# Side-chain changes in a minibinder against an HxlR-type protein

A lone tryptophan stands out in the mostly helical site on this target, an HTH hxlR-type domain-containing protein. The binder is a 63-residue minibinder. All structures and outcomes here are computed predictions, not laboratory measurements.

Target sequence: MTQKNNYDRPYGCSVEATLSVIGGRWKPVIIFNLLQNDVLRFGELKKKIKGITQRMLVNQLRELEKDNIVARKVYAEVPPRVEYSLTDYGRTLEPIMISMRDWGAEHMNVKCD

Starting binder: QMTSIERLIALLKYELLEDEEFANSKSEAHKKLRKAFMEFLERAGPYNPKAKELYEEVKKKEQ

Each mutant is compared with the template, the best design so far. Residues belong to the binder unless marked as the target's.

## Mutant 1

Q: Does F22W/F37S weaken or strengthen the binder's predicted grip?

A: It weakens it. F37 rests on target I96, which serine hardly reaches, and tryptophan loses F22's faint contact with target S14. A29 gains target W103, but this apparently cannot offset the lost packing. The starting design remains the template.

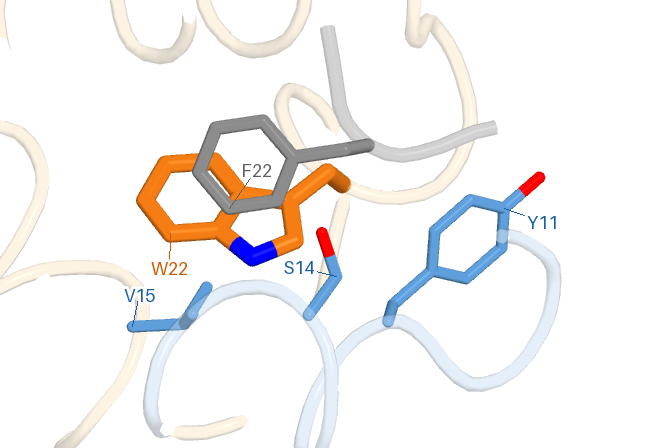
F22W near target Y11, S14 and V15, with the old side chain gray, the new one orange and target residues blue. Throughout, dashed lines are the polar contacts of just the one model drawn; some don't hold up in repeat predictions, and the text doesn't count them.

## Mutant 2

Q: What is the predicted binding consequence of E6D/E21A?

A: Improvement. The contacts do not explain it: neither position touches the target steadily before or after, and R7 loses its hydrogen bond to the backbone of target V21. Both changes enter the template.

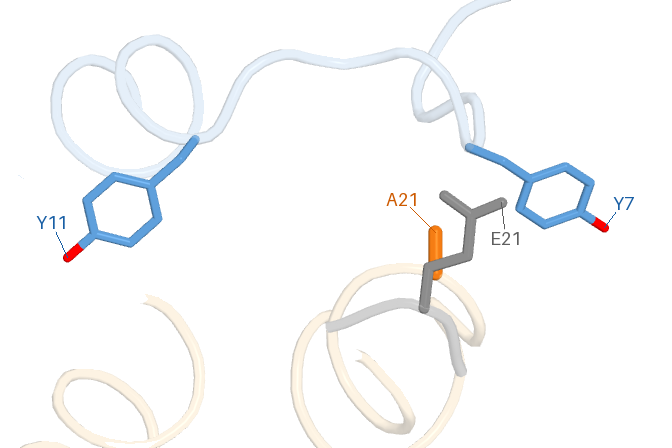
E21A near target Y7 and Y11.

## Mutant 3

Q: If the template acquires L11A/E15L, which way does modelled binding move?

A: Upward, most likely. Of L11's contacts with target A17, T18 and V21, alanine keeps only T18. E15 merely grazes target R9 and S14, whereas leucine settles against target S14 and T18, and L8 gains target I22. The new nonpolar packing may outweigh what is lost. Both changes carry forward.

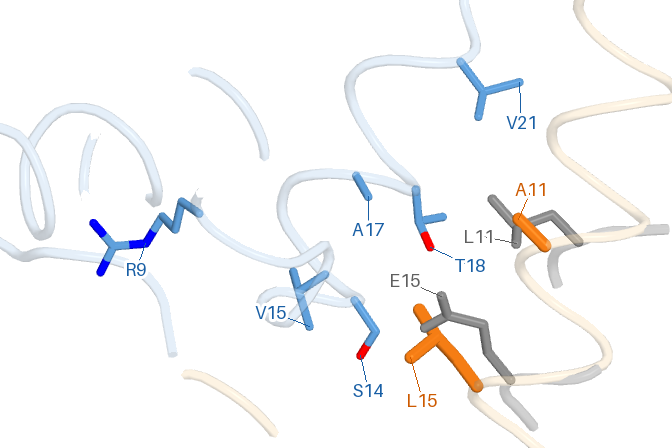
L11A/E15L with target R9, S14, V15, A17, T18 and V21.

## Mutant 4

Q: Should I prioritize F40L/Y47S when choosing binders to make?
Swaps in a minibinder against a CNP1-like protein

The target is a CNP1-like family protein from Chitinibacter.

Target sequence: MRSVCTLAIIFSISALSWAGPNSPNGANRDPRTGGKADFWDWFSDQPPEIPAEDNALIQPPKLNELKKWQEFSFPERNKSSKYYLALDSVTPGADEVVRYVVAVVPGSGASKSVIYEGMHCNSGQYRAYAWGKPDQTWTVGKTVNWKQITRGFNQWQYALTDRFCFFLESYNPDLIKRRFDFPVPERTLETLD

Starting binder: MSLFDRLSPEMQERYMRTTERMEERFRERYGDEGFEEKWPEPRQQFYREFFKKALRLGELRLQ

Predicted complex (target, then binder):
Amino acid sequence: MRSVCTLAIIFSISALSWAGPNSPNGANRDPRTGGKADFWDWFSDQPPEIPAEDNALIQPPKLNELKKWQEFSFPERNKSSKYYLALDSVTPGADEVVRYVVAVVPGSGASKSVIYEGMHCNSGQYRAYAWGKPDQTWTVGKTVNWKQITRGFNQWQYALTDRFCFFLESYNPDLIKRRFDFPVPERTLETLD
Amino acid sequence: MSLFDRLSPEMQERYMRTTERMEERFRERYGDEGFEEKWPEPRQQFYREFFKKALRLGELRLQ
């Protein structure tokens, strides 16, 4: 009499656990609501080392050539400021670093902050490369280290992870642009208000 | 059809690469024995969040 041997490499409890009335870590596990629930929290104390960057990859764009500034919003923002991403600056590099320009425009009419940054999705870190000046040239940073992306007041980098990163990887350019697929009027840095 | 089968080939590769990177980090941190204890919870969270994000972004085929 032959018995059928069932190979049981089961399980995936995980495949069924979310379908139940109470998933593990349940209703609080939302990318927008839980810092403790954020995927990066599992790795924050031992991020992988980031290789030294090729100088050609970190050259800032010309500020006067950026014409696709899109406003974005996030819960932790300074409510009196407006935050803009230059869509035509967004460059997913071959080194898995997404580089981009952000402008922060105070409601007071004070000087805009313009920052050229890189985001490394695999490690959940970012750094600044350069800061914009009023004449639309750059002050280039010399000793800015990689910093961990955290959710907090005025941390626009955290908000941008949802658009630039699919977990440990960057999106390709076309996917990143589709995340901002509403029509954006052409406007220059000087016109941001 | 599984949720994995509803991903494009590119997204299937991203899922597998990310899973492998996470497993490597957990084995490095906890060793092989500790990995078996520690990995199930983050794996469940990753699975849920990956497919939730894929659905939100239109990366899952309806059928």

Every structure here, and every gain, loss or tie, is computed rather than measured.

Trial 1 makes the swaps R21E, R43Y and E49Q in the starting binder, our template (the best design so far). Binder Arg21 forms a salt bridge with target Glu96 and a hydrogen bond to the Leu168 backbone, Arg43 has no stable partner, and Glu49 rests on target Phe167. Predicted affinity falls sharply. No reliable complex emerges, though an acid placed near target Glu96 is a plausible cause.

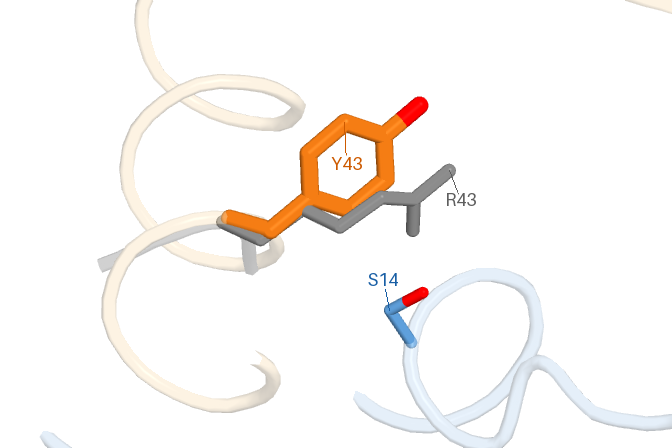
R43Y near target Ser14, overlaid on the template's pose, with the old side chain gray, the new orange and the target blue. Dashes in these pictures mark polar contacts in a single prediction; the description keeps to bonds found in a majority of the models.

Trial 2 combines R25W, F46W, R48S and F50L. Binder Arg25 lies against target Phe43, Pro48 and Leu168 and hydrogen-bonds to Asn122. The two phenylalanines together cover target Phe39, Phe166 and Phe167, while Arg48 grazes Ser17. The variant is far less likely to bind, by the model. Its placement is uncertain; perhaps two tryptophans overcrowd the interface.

════════

The records above are to be transcribed exactly, with every picture left out.

# Side-chain changes in a minibinder against an HxlR-type protein

A lone tryptophan stands out in the mostly helical site on this target, an HTH hxlR-type domain-containing protein. The binder is a 63-residue minibinder. All structures and outcomes here are computed predictions, not laboratory measurements.

Target sequence: MTQKNNYDRPYGCSVEATLSVIGGRWKPVIIFNLLQNDVLRFGELKKKIKGITQRMLVNQLRELEKDNIVARKVYAEVPPRVEYSLTDYGRTLEPIMISMRDWGAEHMNVKCD

Starting binder: QMTSIERLIALLKYELLEDEEFANSKSEAHKKLRKAFMEFLERAGPYNPKAKELYEEVKKKEQ

Each mutant is compared with the template, the best design so far. Residues belong to the binder unless marked as the target's.

## Mutant 1

Q: Does F22W/F37S weaken or strengthen the binder's predicted grip?

A: It weakens it. F37 rests on target I96, which serine hardly reaches, and tryptophan loses F22's faint contact with target S14. A29 gains target W103, but this apparently cannot offset the lost packing. The starting design remains the template.

F22W near target Y11, S14 and V15, with the old side chain gray, the new one orange and target residues blue. Throughout, dashed lines are the polar contacts of just the one model drawn; some don't hold up in repeat predictions, and the text doesn't count them.

## Mutant 2

Q: What is the predicted binding consequence of E6D/E21A?

A: Improvement. The contacts do not explain it: neither position touches the target steadily before or after, and R7 loses its hydrogen bond to the backbone of target V21. Both changes enter the template.

E21A near target Y7 and Y11.

## Mutant 3

Q: If the template acquires L11A/E15L, which way does modelled binding move?

A: Upward, most likely. Of L11's contacts with target A17, T18 and V21, alanine keeps only T18. E15 merely grazes target R9 and S14, whereas leucine settles against target S14 and T18, and L8 gains target I22. The new nonpolar packing may outweigh what is lost. Both changes carry forward.

L11A/E15L with target R9, S14, V15, A17, T18 and V21.

## Mutant 4

Q: Should I prioritize F40L/Y47S when choosing binders to make?
Swaps in a minibinder against a CNP1-like protein

The target is a CNP1-like family protein from Chitinibacter.

Target sequence: MRSVCTLAIIFSISALSWAGPNSPNGANRDPRTGGKADFWDWFSDQPPEIPAEDNALIQPPKLNELKKWQEFSFPERNKSSKYYLALDSVTPGADEVVRYVVAVVPGSGASKSVIYEGMHCNSGQYRAYAWGKPDQTWTVGKTVNWKQITRGFNQWQYALTDRFCFFLESYNPDLIKRRFDFPVPERTLETLD

Starting binder: MSLFDRLSPEMQERYMRTTERMEERFRERYGDEGFEEKWPEPRQQFYREFFKKALRLGELRLQ

Predicted complex (target, then binder):
Amino acid sequence: MRSVCTLAIIFSISALSWAGPNSPNGANRDPRTGGKADFWDWFSDQPPEIPAEDNALIQPPKLNELKKWQEFSFPERNKSSKYYLALDSVTPGADEVVRYVVAVVPGSGASKSVIYEGMHCNSGQYRAYAWGKPDQTWTVGKTVNWKQITRGFNQWQYALTDRFCFFLESYNPDLIKRRFDFPVPERTLETLD
Amino acid sequence: MSLFDRLSPEMQERYMRTTERMEERFRERYGDEGFEEKWPEPRQQFYREFFKKALRLGELRLQ
């Protein structure tokens, strides 16, 4: 009499656990609501080392050539400021670093902050490369280290992870642009208000 | 059809690469024995969040 041997490499409890009335870590596990629930929290104390960057990859764009500034919003923002991403600056590099320009425009009419940054999705870190000046040239940073992306007041980098990163990887350019697929009027840095 | 089968080939590769990177980090941190204890919870969270994000972004085929 032959018995059928069932190979049981089961399980995936995980495949069924979310379908139940109470998933593990349940209703609080939302990318927008839980810092403790954020995927990066599992790795924050031992991020992988980031290789030294090729100088050609970190050259800032010309500020006067950026014409696709899109406003974005996030819960932790300074409510009196407006935050803009230059869509035509967004460059997913071959080194898995997404580089981009952000402008922060105070409601007071004070000087805009313009920052050229890189985001490394695999490690959940970012750094600044350069800061914009009023004449639309750059002050280039010399000793800015990689910093961990955290959710907090005025941390626009955290908000941008949802658009630039699919977990440990960057999106390709076309996917990143589709995340901002509403029509954006052409406007220059000087016109941001 | 599984949720994995509803991903494009590119997204299937991203899922597998990310899973492998996470497993490597957990084995490095906890060793092989500790990995078996520690990995199930983050794996469940990753699975849920990956497919939730894929659905939100239109990366899952309806059928």

Every structure here, and every gain, loss or tie, is computed rather than measured.

Trial 1 makes the swaps R21E, R43Y and E49Q in the starting binder, our template (the best design so far). Binder Arg21 forms a salt bridge with target Glu96 and a hydrogen bond to the Leu168 backbone, Arg43 has no stable partner, and Glu49 rests on target Phe167. Predicted affinity falls sharply. No reliable complex emerges, though an acid placed near target Glu96 is a plausible cause.

R43Y near target Ser14, overlaid on the template's pose, with the old side chain gray, the new orange and the target blue. Dashes in these pictures mark polar contacts in a single prediction; the description keeps to bonds found in a majority of the models.

Trial 2 combines R25W, F46W, R48S and F50L. Binder Arg25 lies against target Phe43, Pro48 and Leu168 and hydrogen-bonds to Asn122. The two phenylalanines together cover target Phe39, Phe166 and Phe167, while Arg48 grazes Ser17. The variant is far less likely to bind, by the model. Its placement is uncertain; perhaps two tryptophans overcrowd the interface.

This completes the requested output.